|THE GOOD, THE DAB AND THE UGLY: Pitso Mosimane|
"WHEN WE PLAY LIKE THIS, NOBODY IN SOUTH AFRICA CAN LIVE WITH US. NOBODY ON THE AFRICAN CONTINENT"
Pitso Mosimane, Mamelodi Sundowns
Saturday was a good day to be South African. A week after Bafana Bafana and the Springboks had let down the nation, after a week where Thuli Madonsela, angry students and cunning politicians had left us reeling, the Lucas Masterpieces Moripe Stadium in Atteridgeville provided more than a little solace.
The first leg of the African Champions League final was not expected to be a massive triumph, a glorious goal-fest. Pitso Mosimane was supposed to ensure his mighty Mamelodi Sundowns did not concede at home against Egyptian giants Zamalek. Nobody expected THREE GOALS from Masandawana. Even in my guise as the White Sangoma I only predicted a 2-0 win, and that felt optimistic.
But surpassing all expectations, Sundowns put the Egyptians, for all their continental pedigree, to the sword. Like the Sphinx, the White Knights had their noses throughly put out of joint.
The first goal, coming after 31 minutes of KaboYellow domination, was an absolute beauty. Hlompho Kekana, one of FOUR South African nominees for the CAF African-based player of the year, did the assisting with a wonderful ball to put the Liberian through.
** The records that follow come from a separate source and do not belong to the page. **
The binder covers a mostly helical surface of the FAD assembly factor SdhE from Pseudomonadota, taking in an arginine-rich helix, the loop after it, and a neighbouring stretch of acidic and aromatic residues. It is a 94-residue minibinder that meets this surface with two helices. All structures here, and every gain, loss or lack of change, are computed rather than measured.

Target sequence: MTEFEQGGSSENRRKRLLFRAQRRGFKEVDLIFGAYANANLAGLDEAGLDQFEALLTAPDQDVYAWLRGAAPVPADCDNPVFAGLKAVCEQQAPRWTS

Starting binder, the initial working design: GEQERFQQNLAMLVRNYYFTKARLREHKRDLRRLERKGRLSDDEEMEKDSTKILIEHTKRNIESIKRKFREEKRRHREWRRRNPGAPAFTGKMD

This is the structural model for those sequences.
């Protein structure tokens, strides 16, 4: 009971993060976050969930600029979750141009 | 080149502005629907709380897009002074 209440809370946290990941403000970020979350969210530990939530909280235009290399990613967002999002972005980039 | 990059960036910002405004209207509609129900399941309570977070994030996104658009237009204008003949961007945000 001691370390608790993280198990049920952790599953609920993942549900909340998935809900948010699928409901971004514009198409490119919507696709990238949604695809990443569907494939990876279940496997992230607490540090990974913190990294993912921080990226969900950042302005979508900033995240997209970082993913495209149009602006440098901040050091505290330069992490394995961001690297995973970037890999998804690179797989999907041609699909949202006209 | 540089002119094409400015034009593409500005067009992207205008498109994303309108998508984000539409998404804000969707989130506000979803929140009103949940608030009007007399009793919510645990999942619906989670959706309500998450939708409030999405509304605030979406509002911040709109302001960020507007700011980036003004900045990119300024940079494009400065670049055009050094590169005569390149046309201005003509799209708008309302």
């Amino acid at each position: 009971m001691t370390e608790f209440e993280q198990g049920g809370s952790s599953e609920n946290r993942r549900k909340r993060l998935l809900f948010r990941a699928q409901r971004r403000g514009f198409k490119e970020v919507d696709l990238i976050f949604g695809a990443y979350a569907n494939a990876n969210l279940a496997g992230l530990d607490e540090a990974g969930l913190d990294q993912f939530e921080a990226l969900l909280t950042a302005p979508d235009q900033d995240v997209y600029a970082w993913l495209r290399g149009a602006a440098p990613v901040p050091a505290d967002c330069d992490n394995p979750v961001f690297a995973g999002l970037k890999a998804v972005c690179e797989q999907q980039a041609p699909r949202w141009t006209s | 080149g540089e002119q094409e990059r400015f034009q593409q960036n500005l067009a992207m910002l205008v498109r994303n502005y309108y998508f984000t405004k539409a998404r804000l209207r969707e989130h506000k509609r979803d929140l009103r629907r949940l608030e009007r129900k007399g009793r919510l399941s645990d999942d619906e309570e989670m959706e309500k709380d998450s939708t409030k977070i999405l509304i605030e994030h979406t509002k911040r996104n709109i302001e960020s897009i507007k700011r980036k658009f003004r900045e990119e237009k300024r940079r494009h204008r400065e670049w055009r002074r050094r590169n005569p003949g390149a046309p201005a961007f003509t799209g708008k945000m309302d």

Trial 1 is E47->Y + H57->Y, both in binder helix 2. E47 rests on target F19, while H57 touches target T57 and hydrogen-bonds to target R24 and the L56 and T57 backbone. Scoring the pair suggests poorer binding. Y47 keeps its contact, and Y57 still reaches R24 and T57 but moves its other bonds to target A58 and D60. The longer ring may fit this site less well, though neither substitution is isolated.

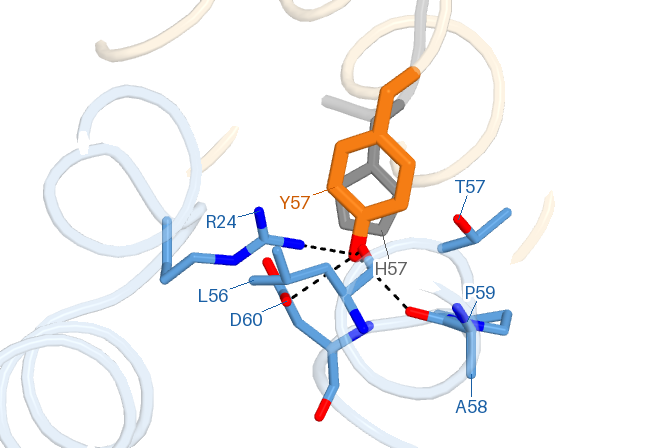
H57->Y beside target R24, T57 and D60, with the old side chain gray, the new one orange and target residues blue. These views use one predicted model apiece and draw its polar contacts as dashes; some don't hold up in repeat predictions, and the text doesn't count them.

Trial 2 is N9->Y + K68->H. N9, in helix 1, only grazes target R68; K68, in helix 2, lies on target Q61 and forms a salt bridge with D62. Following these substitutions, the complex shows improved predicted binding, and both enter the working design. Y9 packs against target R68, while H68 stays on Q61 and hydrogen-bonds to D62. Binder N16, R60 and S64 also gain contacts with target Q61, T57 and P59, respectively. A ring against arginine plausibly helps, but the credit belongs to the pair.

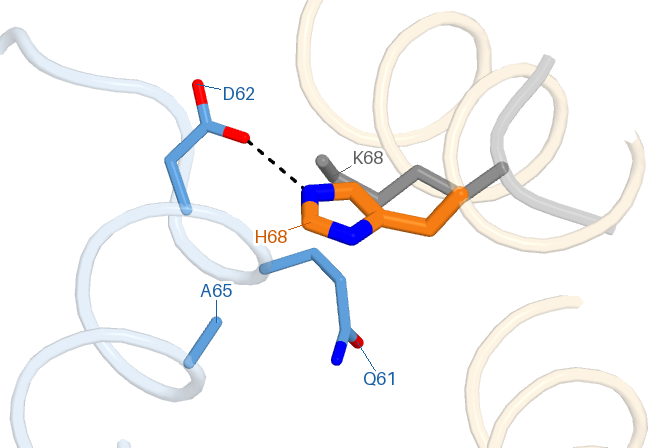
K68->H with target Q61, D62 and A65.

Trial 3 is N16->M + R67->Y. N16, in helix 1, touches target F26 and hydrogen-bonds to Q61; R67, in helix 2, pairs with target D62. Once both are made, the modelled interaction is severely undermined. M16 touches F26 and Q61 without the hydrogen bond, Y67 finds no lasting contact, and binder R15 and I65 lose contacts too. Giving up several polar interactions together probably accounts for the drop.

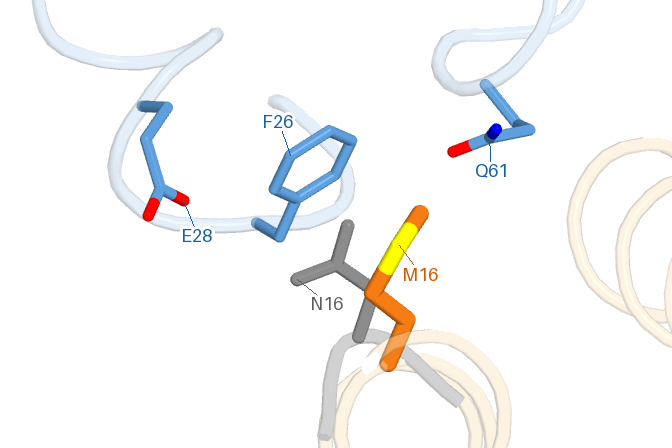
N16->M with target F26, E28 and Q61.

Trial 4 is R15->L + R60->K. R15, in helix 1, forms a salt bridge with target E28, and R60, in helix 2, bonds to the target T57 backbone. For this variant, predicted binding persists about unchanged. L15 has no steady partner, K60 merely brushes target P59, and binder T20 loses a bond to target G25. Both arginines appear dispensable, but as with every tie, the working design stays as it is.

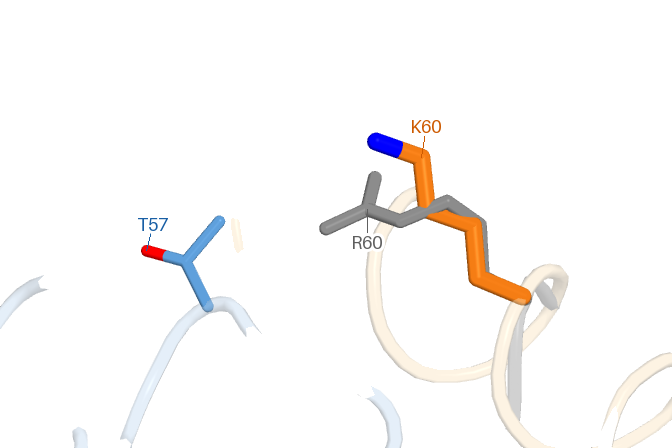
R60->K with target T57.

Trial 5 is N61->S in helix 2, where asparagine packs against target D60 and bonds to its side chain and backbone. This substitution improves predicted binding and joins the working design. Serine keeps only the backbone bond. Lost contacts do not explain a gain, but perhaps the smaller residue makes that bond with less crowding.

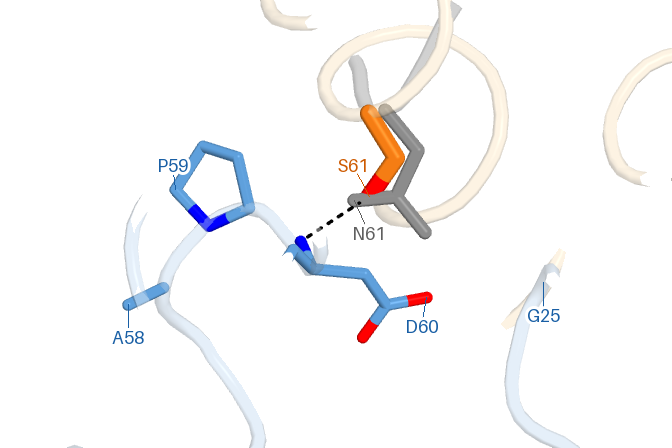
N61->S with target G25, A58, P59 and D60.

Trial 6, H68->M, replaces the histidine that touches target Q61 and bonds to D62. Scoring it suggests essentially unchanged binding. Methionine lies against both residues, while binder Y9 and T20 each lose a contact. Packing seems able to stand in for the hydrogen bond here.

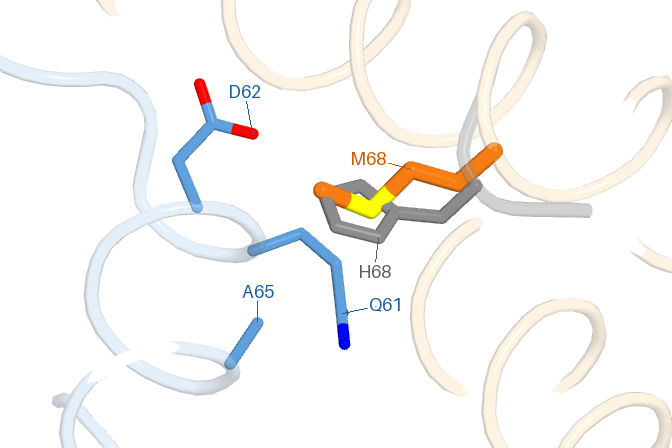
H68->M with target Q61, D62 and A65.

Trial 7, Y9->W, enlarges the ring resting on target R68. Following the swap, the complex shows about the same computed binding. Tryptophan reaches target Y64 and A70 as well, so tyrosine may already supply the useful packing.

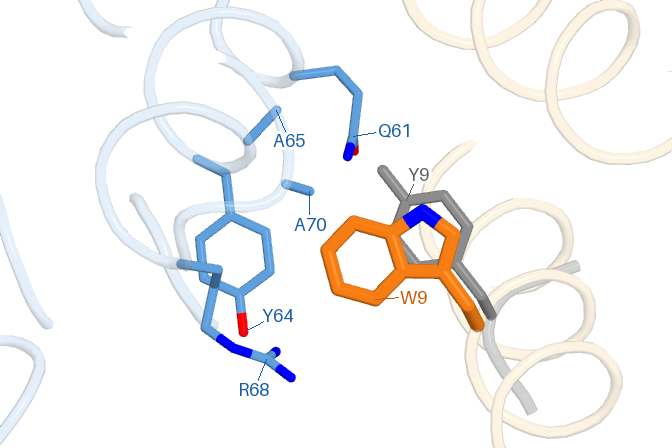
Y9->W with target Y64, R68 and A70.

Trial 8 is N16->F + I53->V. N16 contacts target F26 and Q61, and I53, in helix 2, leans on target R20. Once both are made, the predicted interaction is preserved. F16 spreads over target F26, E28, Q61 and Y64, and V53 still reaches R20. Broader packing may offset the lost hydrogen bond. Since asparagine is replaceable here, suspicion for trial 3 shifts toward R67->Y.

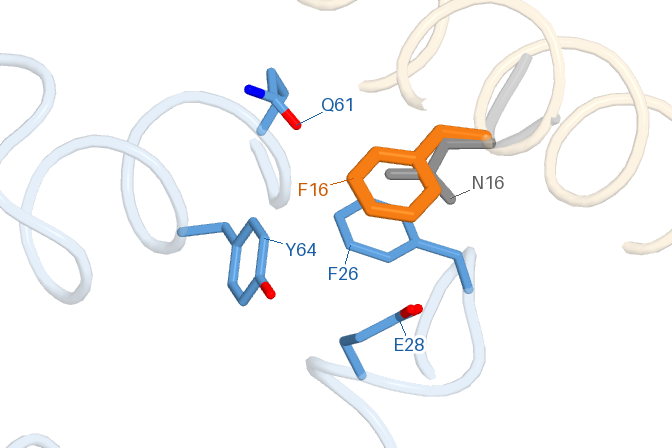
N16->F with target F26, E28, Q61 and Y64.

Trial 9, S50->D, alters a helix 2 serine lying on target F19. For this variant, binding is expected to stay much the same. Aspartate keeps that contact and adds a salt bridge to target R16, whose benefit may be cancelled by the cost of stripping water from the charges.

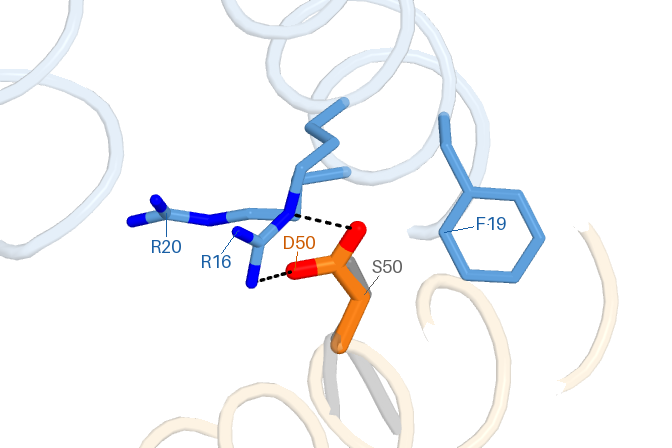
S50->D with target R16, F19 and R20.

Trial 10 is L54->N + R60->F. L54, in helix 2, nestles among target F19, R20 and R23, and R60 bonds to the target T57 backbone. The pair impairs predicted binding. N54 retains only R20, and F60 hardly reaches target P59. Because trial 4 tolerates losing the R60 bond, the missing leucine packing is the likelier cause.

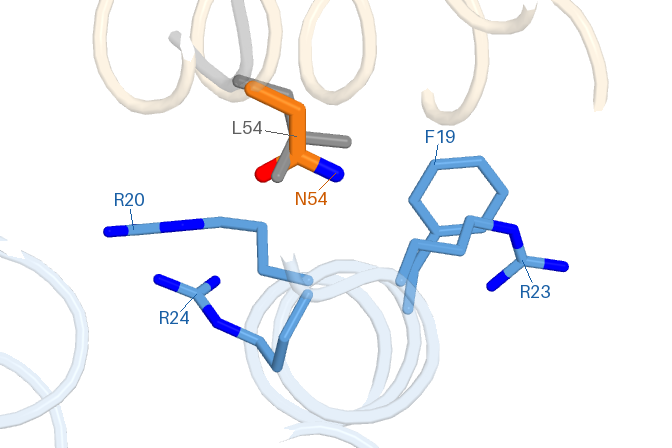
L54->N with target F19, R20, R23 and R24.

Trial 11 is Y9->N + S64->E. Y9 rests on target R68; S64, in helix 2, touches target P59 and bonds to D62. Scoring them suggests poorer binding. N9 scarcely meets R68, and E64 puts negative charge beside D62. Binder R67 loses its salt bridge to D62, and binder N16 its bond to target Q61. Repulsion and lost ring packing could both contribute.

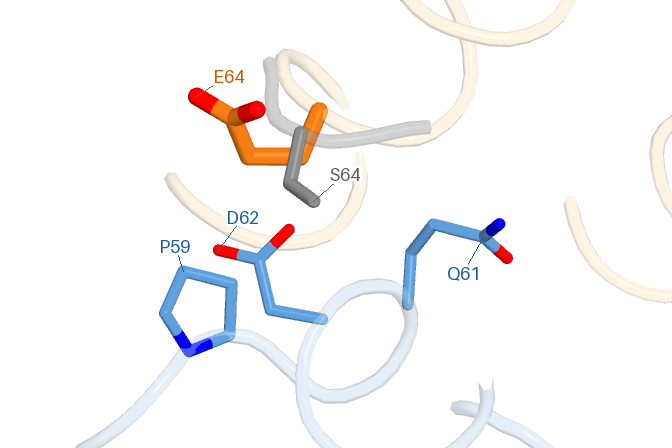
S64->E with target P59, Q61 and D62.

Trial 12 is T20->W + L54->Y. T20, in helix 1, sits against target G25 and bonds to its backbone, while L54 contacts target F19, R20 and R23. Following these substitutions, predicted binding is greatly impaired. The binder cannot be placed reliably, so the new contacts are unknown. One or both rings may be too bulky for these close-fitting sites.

But it was the wonderfully named Anthony Snoti Laffor, first brought to South Africa by Jomo Sono 11 years ago, who did the finishing. The 31-year-old, for so long an afterthought in the Sundowns strike force, simply rammed the ball home to lift a near-full stadium in to yellow mellow.
With Cuthbert Malajile gone to BidvestWits and his replacement Sibusiso Vilakazi not eligible for Champions League selection, Laffor has grabbed his chances with both hands before and after the ankle injury picked up by Colombian Leo Castro.
Laffor’s strike was followed by Tebogo Langerman’s speculative cross dropping in to the net over El-Shenawy’s desperate grasp before half-time. Few would claim it was shot, but they all count and 2-0 at the break was the least Sundowns deserved for their dominance.
Seconds in to the second half, Percy Tau saw his effort across the face of goal deflected home for a crucial own-goal.
And that was it. Zamalek, awful in the heat and altitude, looked completely unprepared. Their coach complained afterwards about Mosimane moving the kick-off to 3pm when they are used to playing in the evenings.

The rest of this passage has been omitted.